Magnetic telescoping pick-up tool — Retrieve bolts that drop
I won’t lie to you, I think magnets are cool.
But this is one of the most useful motorcycle tools (otherwise I’d just be recommending cool stuff, like lasers, and toy helicopters). Of course, it’s also useful for work on cars.
Every time I drop a nut or something deep into the fairing of a motorbike (or even on a naked bike) I swear profusely.
The magnetic tool makes retrieval possible without having to remove the fairing. It’s amazing. Also, it’s a magnet!!!
Siphon — To Empty the Tank
This is another of those infrequently-used motorcycle tools that you’re really happy to have when you need it.
If you need to fully remove the tank then you might have to drain the tank first.
There are two ways of draining the tank: a) riding a few hundred kilometres/a couple of hundred miles, and b) draining it into a gas can.
If your bike is broken, then riding for a few hours is out of the question. So use this dead simple siphon and drain the tank.
And of course, you’ll need a gas can into which to drain it…
Gas can — To empty the tank
If you’re draining the tank, then you need something to drain it into!
This is why the gas canister is such an important motorcycle tool.
On top of that, if you ever get stuck on the side of the road because you ran out of gas and it turns out your low fuel indicator was broken (damn you, Ducati!), then this is what your partner or roommate will come and rescue you with.
3/4 Inch Breaker Bar — To Adjust Chain Tension
A breaker bar is really important to have for when you have to open a really sticky nut.
This is a tool of general use, but I found I could get by without one in most situations — until working on a car or motorcycle.
Probably the most common time I use a breaker bar is to undo the bolt(s) on the rear axle of a motorcycle to tighten/loosen the chain.
Note — If you have a motorcycle with a single-sided swing arm, you’ll need different motorcycle tools to adjust chain length and tension.
Torque wrenches x 2 (for the whole range)
Torque wrenches are very important motorcycle tools for general maintenance.
It’s really hard to have just one torque wrench. Really, you need two: one for small bolts and nuts, and one for big things like the steering column and the axle.
The first torque wrench I’d buy would be a low-range torque wrench. For small bolts, I’m more worried about stripping than usual. It’s hard to judge 5-10 Nm until you’ve done it a hundred times.
The second torque wrench to buy would be a mid-range torque wrench.
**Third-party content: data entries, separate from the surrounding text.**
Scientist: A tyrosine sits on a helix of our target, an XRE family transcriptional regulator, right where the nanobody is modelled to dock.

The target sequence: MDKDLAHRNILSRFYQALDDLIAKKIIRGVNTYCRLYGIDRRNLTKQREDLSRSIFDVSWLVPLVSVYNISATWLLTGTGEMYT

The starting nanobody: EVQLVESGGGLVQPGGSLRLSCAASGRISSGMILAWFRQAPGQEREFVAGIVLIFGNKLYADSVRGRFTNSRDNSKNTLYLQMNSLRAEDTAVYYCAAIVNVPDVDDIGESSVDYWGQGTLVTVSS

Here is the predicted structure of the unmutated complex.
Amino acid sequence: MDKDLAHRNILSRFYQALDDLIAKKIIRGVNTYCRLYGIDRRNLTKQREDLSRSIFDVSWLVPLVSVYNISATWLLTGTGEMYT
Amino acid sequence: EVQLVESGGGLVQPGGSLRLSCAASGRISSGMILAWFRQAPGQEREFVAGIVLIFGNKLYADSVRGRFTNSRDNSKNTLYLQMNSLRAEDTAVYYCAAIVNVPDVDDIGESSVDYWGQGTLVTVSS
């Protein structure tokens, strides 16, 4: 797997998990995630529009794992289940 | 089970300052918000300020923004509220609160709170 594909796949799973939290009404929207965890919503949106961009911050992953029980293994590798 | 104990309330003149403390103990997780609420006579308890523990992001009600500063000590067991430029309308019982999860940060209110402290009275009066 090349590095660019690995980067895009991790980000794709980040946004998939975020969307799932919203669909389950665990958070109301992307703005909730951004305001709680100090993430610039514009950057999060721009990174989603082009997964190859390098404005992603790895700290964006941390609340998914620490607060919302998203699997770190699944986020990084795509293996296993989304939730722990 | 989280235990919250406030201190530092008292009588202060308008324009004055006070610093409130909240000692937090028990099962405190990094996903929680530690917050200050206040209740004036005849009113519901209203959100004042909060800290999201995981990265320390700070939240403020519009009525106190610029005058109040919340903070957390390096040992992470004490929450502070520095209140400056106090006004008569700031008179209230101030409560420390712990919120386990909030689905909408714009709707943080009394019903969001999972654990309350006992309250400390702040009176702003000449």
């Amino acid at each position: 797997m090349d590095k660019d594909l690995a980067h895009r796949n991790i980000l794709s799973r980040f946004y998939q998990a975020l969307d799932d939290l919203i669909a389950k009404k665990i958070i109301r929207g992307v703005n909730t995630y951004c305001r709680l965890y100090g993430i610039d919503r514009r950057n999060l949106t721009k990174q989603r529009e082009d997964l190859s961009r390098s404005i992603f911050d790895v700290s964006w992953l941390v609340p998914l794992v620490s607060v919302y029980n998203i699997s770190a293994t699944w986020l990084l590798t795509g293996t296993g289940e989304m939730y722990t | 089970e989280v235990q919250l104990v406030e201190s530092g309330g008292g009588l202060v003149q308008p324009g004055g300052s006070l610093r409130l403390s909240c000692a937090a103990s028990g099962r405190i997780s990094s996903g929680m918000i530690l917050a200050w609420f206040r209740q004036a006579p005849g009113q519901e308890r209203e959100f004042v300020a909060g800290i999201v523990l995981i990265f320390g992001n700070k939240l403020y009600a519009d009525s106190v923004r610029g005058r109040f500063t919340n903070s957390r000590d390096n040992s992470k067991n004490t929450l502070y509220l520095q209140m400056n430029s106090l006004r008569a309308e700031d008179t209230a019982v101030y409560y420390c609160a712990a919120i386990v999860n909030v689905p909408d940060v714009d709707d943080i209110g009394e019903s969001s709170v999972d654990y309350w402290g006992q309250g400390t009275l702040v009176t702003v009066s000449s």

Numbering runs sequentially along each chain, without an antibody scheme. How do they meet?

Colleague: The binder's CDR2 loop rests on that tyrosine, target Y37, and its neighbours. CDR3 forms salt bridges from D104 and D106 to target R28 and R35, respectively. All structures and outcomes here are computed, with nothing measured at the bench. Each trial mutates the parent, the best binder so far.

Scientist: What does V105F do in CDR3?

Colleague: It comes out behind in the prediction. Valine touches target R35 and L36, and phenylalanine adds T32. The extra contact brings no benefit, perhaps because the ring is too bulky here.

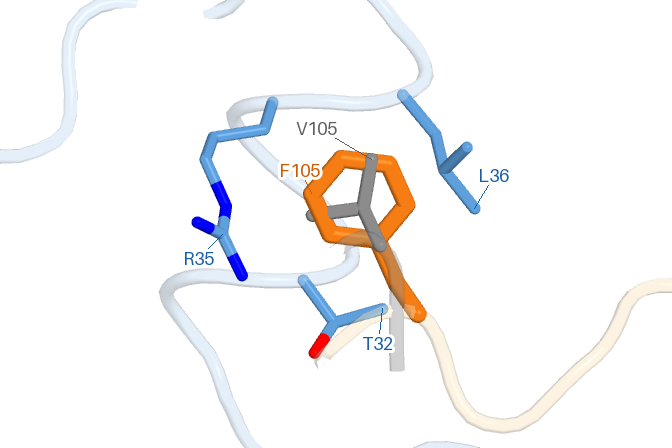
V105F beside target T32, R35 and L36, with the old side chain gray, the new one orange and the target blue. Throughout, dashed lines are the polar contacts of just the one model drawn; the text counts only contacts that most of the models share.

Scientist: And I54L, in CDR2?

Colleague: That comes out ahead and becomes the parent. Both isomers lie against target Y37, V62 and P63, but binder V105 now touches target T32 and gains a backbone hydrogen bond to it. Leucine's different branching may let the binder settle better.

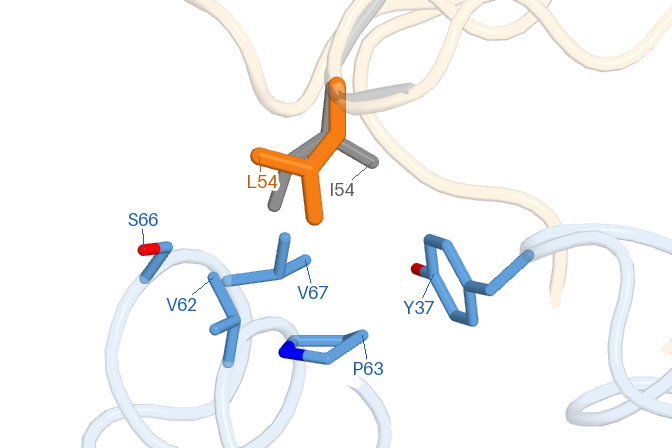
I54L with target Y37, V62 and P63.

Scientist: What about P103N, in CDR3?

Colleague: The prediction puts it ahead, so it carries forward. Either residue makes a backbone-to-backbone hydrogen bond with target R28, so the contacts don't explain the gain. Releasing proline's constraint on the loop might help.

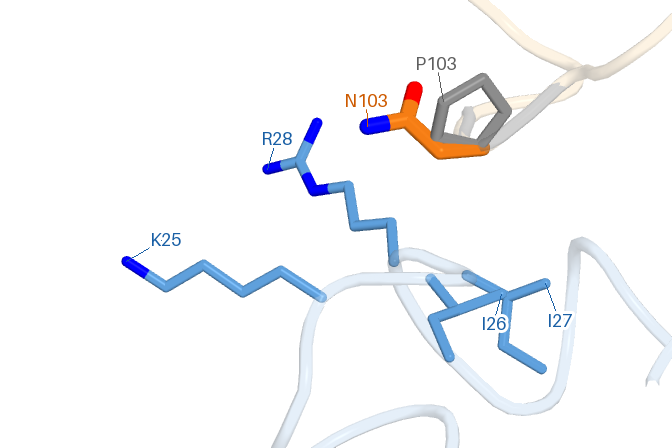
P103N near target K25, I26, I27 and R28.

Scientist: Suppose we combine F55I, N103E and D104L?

This will deal get you up to the 150 ft-lb or 200 Nm level, which is enough for most major things, including wheels.
- 20-200 in-lb
- 1.7-17 ft-lb
- 2.3-23 Nm
- 10-150 ft-lb
- 14-204 Nm
- 20-200 in-lb
- 1.7-17 ft-lb
- 2.3-23 Nm
- 10-150 ft-lb
- 14-204 Nm
Between those two torque wrenches, you should be covered for just about every job.
Note — you might need a socket adaptor set for your torque wrench to fit your sockets.